● **Assignment**
When you reach the line containing "Prediction: It weakens" in the entries below, start writing out each line exactly, and stop after the line containing "Light-chain D32N with target Asn33 and Lys36.".

● **Information given**
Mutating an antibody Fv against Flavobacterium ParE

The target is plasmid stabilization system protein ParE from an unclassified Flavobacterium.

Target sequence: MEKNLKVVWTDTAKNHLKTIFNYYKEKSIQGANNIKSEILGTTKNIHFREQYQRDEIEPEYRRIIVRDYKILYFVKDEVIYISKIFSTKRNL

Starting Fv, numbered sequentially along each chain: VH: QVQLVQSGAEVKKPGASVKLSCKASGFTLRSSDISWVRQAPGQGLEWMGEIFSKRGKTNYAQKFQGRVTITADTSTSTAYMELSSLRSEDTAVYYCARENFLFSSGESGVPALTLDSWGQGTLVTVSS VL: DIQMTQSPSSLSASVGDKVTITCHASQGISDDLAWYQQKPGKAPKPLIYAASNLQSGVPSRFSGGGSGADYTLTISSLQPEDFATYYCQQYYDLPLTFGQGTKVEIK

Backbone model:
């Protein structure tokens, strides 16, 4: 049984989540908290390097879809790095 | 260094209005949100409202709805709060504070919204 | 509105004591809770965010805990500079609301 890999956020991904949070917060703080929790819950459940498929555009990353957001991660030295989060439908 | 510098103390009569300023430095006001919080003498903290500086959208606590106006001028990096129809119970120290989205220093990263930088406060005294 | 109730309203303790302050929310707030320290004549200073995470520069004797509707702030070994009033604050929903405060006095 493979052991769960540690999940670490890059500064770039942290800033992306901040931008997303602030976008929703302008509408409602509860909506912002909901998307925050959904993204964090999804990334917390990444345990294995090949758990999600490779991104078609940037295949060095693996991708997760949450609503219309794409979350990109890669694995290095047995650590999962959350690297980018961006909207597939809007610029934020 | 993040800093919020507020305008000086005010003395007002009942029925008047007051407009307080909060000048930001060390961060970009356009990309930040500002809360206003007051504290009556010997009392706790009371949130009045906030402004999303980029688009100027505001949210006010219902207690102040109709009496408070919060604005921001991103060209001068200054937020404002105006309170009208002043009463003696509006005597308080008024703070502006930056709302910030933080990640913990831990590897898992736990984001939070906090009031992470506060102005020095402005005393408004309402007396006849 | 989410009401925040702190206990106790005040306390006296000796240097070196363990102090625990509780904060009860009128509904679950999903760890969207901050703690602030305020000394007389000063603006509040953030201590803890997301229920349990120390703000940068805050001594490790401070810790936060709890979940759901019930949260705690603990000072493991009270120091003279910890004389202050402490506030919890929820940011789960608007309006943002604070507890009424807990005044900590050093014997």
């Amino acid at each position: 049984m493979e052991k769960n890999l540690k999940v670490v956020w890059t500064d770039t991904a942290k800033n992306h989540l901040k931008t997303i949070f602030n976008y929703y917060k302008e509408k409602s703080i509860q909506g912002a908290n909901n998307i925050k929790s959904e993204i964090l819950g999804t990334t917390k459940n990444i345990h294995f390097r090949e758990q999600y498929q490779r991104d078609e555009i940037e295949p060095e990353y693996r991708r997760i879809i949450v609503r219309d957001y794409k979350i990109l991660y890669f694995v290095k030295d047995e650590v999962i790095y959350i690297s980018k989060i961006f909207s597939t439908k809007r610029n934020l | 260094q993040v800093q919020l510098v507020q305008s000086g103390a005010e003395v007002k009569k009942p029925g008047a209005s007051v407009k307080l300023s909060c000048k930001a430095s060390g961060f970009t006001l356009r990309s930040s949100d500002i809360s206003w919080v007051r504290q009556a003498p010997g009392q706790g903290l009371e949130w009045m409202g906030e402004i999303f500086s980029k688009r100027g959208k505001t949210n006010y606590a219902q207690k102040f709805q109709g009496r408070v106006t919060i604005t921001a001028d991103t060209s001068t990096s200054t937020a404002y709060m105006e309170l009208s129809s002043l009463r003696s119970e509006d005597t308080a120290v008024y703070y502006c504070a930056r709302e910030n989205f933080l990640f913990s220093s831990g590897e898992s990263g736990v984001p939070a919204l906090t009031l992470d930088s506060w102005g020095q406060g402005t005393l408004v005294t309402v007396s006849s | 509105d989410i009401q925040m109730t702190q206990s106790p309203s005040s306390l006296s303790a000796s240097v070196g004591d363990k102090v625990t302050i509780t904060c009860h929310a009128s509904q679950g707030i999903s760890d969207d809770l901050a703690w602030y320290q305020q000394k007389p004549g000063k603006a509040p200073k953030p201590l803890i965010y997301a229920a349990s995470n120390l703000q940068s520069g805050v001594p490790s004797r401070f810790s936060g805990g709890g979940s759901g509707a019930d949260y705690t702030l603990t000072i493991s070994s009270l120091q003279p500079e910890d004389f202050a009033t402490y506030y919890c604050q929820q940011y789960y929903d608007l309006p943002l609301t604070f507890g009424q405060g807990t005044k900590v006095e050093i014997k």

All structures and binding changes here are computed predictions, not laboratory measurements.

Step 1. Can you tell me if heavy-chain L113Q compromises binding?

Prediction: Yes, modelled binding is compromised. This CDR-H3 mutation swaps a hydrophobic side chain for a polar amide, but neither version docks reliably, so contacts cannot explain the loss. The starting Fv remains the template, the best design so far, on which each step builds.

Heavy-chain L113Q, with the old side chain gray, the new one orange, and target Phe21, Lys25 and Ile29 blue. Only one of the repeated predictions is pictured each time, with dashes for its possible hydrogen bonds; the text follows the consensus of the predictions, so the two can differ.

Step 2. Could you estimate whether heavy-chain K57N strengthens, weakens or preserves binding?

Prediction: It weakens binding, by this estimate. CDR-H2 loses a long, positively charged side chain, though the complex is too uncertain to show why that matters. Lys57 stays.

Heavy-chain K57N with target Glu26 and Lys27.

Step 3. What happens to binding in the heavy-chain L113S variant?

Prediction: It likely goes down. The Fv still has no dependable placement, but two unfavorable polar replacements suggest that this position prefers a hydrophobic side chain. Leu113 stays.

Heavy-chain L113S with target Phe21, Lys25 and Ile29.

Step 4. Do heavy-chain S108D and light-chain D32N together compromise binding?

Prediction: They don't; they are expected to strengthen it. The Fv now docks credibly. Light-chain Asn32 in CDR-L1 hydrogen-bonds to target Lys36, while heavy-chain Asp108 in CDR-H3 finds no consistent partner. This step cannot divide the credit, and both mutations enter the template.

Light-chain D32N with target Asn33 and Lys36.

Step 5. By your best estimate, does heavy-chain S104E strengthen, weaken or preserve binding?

● **Exercise output**
Prediction: It weakens binding, by this estimate. CDR-H2 loses a long, positively charged side chain, though the complex is too uncertain to show why that matters. Lys57 stays.

Heavy-chain K57N with target Glu26 and Lys27.

Step 3. What happens to binding in the heavy-chain L113S variant?

Prediction: It likely goes down. The Fv still has no dependable placement, but two unfavorable polar replacements suggest that this position prefers a hydrophobic side chain. Leu113 stays.

Heavy-chain L113S with target Phe21, Lys25 and Ile29.

Step 4. Do heavy-chain S108D and light-chain D32N together compromise binding?

Prediction: They don't; they are expected to strengthen it. The Fv now docks credibly. Light-chain Asn32 in CDR-L1 hydrogen-bonds to target Lys36, while heavy-chain Asp108 in CDR-H3 finds no consistent partner. This step cannot divide the credit, and both mutations enter the template.

Light-chain D32N with target Asn33 and Lys36.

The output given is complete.